The Outlaws website lists a Johnstown chapter along with five other Pennsylvania chapters – Central PA, West Penn, Philadelphia, Scranton and Wilkes-Barre.
A state police spokesman said those are six of an estimated 176 Outlaws chapters worldwide.
There are about 1,700 members, said Sgt. Anthony Manetta, a public information officer based in Harrisburg.
State police are well aware of the gang: Manetta said members of the Wilkes-Barre chapter were charged as part of a cocaine-distribution network in March 2009, while Philadelphia-area Outlaws were arrested as part of a crystal-meth investigation in August of that year.
“It’s mostly drug offenses,” Manetta said. “However, they’re also known for other criminal activity. They’ve been involved in arsons, assaults, homicides, intimidation, kidnapping, robbery, theft. It really runs the gamut.”
The federal government takes a similar view. A 2009 Justice Department report lists the Outlaws as one of seven “outlaw motorcycle gangs” and the most-dominant such gang in the Great Lakes region.
The report says Outlaws “produce, transport and distribute methamphetamine and transport and distribute cocaine, marijuana and, to a lesser extent, MDMA” (Ecstasy). It’s also noted that the group competes with the Hells Angels for members and turf.
The gang has made news lately: Jack Rosga, the American Outlaw Association’s national president, was sentenced in April to serve 20 years in federal prison. The 53-year-old, known as “Milwaukee Jack,” had been convicted in Virginia of conspiring to engage in racketeering activities and conspiring to commit violence in aid of racketeering.
A U.S. attorney at the time said Rosga “led an outlaw motorcycle gang that was violent at its core.”

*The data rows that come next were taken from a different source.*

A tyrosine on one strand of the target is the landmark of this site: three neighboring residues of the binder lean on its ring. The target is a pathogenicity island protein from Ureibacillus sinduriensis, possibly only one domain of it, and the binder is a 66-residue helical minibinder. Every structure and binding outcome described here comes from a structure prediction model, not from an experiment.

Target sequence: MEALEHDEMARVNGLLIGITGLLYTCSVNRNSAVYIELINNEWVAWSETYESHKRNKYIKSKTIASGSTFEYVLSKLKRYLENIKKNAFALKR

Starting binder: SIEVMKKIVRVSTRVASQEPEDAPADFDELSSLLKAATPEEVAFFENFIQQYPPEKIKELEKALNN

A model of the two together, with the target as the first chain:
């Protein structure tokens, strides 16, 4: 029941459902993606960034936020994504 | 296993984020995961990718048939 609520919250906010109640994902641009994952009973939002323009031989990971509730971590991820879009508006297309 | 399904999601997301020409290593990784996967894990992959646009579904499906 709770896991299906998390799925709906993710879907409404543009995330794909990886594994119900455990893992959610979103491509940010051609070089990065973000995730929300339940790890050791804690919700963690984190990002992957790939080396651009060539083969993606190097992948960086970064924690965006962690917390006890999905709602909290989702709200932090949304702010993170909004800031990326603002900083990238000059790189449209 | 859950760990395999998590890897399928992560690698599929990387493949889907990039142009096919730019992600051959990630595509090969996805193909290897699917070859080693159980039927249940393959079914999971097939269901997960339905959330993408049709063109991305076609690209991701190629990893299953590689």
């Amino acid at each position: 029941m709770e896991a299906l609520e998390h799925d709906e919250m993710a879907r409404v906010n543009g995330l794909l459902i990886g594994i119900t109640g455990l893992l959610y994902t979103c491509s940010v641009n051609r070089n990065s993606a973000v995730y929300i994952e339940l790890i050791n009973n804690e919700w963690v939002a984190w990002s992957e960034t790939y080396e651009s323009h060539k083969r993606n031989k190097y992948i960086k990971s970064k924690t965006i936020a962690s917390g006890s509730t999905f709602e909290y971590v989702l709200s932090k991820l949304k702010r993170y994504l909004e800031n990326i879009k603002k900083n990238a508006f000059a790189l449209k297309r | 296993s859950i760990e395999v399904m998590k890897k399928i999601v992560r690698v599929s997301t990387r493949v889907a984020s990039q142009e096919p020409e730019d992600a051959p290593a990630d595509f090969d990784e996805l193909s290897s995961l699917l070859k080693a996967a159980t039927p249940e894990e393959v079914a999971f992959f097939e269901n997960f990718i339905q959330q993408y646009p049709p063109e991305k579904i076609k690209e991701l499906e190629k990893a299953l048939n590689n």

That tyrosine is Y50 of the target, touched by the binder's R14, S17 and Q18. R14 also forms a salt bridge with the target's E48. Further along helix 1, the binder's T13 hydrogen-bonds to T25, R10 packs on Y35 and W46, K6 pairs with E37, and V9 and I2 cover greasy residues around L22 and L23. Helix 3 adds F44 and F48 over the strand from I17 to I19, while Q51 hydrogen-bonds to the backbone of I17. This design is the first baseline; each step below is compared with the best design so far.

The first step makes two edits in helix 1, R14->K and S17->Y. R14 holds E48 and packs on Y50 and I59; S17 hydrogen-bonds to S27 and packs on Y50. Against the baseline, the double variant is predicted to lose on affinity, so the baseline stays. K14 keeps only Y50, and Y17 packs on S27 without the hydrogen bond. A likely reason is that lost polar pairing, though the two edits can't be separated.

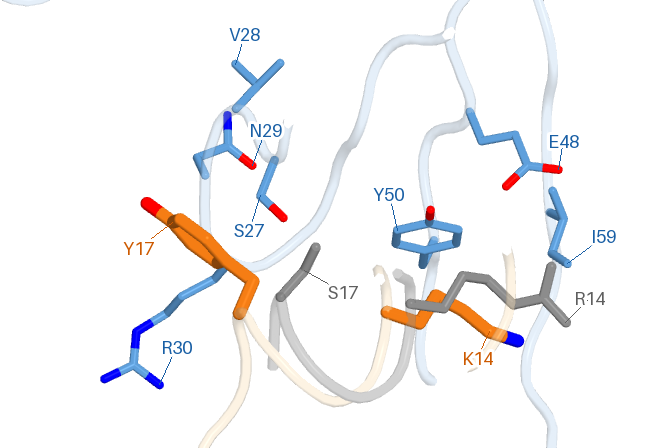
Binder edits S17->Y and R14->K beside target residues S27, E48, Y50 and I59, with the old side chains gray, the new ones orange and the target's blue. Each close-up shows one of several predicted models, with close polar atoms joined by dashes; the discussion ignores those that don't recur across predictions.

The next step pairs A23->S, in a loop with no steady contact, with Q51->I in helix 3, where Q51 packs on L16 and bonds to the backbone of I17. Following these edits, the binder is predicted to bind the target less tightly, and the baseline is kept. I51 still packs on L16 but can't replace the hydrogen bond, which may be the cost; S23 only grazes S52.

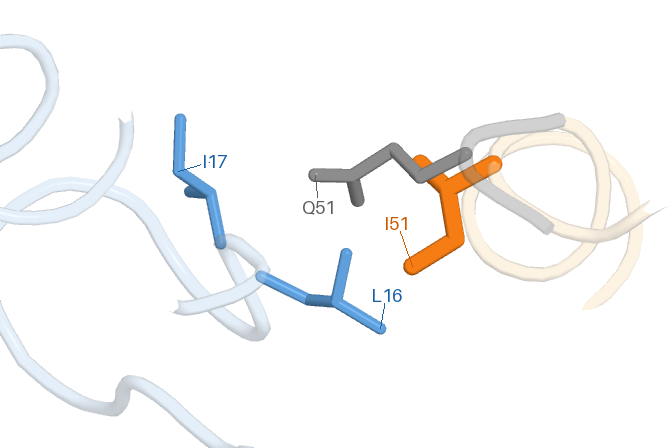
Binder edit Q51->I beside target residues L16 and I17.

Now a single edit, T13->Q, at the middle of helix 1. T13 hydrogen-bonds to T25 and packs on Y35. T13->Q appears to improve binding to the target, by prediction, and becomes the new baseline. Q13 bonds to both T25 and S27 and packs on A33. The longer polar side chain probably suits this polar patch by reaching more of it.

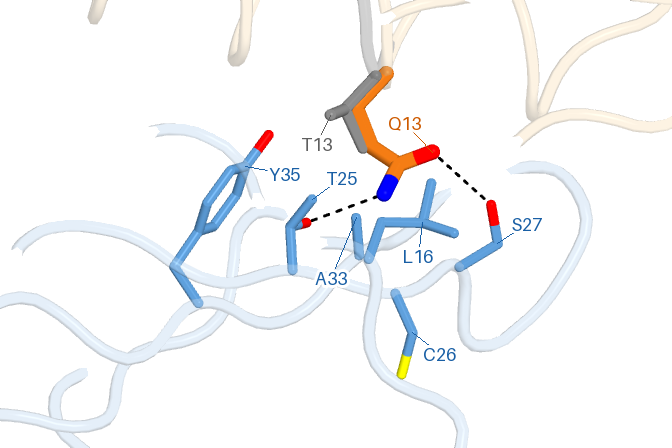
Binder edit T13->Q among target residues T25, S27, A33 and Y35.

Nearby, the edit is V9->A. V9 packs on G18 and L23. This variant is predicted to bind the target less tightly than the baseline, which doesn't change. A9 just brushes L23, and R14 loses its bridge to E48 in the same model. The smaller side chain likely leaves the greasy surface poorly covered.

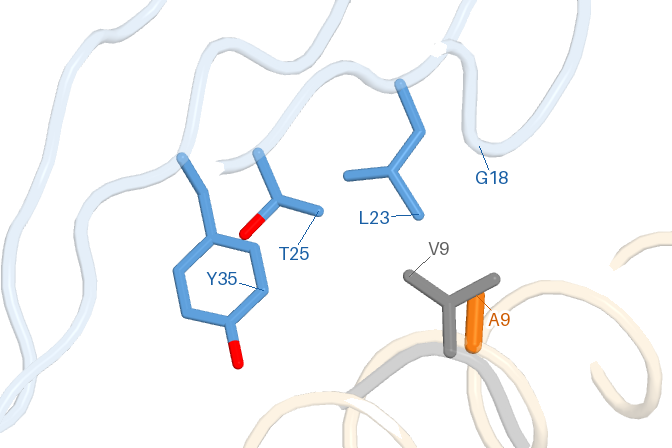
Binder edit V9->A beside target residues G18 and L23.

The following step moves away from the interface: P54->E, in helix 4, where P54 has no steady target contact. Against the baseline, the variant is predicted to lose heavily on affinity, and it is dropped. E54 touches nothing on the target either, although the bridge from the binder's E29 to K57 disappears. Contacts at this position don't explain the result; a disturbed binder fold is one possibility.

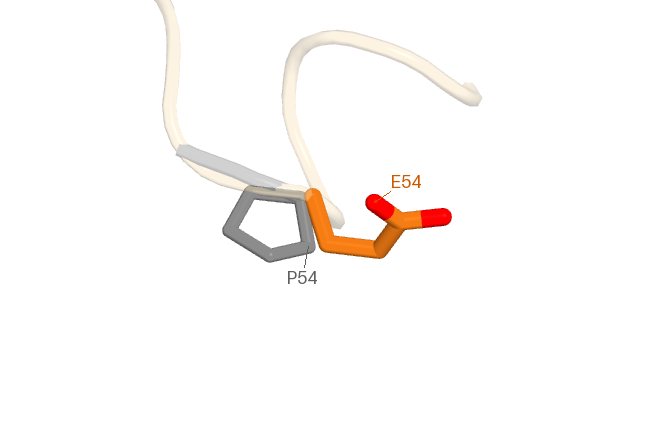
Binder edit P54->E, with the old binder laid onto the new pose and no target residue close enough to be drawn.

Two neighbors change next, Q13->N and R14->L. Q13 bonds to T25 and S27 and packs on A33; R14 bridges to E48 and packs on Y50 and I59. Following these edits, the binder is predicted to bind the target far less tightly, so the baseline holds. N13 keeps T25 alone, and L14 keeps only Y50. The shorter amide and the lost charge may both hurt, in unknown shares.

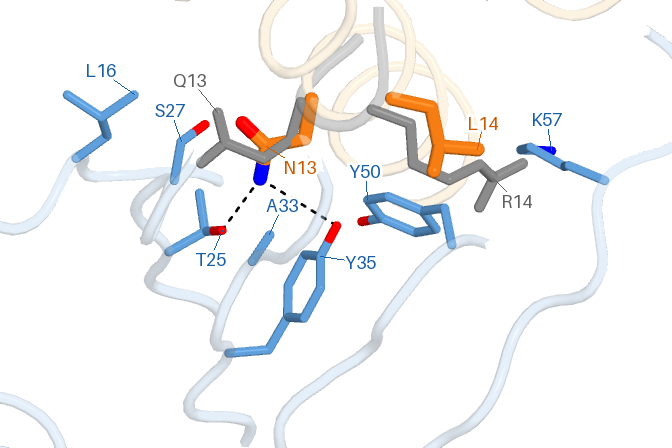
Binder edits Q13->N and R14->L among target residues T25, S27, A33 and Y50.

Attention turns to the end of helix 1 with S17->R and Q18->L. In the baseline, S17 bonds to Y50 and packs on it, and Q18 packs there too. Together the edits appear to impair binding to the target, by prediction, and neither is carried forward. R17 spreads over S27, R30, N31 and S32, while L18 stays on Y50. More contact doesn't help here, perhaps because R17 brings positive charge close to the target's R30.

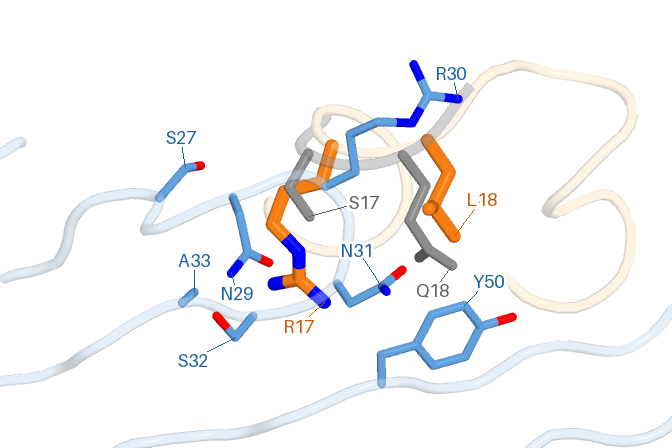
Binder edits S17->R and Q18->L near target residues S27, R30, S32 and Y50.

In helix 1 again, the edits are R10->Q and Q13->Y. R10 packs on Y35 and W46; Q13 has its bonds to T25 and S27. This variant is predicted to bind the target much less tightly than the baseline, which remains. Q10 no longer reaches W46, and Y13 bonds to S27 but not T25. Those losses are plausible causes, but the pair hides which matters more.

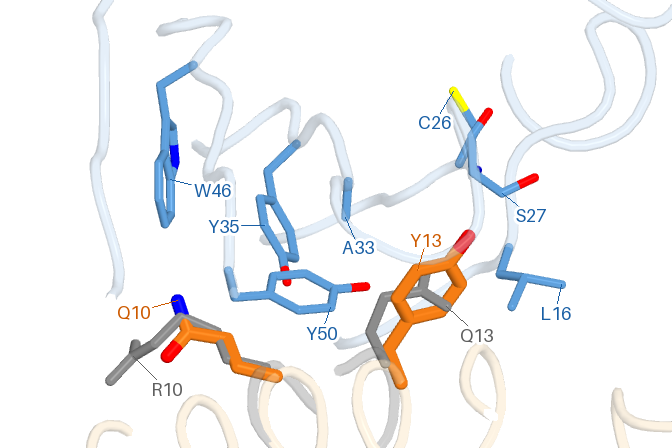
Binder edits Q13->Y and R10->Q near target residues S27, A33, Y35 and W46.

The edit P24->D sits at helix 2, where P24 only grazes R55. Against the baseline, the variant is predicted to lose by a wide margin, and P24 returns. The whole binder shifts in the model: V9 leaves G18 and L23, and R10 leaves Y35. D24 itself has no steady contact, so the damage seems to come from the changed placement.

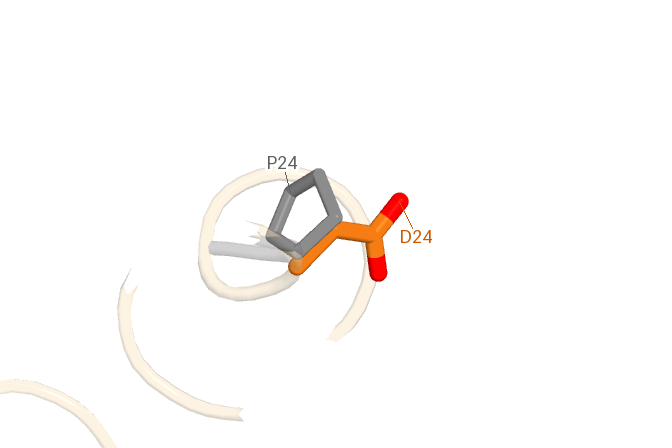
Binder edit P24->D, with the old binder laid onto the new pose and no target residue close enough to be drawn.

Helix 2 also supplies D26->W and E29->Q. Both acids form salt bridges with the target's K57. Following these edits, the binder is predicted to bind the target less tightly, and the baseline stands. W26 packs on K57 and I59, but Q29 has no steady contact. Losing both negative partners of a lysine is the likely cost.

The Outlaws organization does not shy away from that characterization: They are proud “1%ers,” a reference to motorcycle advocates’ declaration that 99 percent of bikers are law-abiding.
One American Outlaws Association logo features an extended middle finger.
The club’s website says the organization was founded in 1935 at a suburban Chicago bar.
The club grew steadily, adopted its motto in 1969 and founded its first chapter outside the U.S. in 1977.A support organization known as the Black Pistons Motorcycle Club was formed in 2002. The Outlaws now claim they are “one of the largest motorcycle clubs worldwide.”
While their intentions in Johnstown are not known, club members have moved into a notorious building. The Chocolate City bar generated many citizen complaints: In early 2006, court papers showed that police had responded to the location 37 times since 2002.
Also in 2002, a Johnstown man was seriously wounded outside the bar when he was shot by a New York man who later pleaded guilty and was sentenced to state prison.
In 2006, the bar’s operator pledged in court that he would shut Chocolate City. The facility later reopened as “Club 21,” but police ordered it shut because the business did not have a cabaret license.